Dataset section start

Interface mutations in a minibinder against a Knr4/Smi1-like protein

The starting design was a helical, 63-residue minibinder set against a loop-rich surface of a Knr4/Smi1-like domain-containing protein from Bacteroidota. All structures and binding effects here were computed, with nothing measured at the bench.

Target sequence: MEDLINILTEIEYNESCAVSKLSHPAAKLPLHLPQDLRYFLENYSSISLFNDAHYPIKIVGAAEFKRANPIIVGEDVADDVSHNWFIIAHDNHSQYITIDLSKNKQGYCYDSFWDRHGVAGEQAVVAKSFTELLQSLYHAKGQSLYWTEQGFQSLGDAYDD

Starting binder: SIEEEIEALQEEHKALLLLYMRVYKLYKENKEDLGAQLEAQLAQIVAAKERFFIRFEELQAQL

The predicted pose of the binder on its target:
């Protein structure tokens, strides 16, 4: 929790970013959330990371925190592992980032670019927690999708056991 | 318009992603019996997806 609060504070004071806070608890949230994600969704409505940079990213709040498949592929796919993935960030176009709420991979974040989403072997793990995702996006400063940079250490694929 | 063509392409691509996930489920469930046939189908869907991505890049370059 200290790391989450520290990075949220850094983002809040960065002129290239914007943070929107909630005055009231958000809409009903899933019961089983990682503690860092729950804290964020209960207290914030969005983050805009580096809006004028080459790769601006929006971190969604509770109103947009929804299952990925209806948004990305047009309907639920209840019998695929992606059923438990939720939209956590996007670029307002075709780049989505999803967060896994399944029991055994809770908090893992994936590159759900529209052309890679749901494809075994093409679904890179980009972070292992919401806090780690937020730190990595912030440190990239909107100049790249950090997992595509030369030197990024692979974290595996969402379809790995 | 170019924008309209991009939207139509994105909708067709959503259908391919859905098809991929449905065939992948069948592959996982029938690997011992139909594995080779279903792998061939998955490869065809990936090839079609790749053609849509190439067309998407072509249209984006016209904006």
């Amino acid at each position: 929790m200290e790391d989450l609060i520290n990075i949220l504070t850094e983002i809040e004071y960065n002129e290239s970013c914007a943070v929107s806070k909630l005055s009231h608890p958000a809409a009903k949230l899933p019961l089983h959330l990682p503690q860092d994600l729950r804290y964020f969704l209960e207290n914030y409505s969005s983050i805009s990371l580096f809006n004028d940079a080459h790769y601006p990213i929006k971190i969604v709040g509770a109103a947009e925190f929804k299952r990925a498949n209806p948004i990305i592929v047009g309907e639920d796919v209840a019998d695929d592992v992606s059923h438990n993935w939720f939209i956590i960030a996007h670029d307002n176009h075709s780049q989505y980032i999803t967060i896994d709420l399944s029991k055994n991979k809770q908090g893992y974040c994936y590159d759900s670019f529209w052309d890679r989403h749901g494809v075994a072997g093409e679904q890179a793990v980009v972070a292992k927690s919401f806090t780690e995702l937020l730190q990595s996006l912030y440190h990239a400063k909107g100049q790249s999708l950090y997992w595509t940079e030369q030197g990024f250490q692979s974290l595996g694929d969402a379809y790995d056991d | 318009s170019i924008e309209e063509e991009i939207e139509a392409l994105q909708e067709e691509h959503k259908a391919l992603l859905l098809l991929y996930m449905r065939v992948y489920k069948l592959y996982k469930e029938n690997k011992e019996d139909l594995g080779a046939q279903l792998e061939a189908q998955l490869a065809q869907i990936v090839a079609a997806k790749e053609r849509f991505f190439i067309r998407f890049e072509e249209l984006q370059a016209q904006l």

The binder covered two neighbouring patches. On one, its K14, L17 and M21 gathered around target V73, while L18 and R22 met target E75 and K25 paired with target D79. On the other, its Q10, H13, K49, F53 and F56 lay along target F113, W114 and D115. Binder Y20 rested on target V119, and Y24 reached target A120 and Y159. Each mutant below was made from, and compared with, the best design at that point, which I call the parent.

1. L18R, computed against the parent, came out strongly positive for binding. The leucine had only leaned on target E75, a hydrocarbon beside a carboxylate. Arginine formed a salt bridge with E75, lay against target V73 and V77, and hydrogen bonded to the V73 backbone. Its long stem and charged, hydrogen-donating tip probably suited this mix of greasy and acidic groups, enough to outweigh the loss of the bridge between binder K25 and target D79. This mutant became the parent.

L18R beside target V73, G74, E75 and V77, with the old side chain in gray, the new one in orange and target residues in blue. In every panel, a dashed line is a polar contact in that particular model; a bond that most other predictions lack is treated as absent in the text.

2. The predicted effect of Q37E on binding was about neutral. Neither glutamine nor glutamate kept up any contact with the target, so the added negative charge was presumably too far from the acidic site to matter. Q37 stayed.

Dataset section end

_Exercise details:_ Across the entries, how many lines hold the word "predicted"? Say only the number.

_Expected answer:_ 2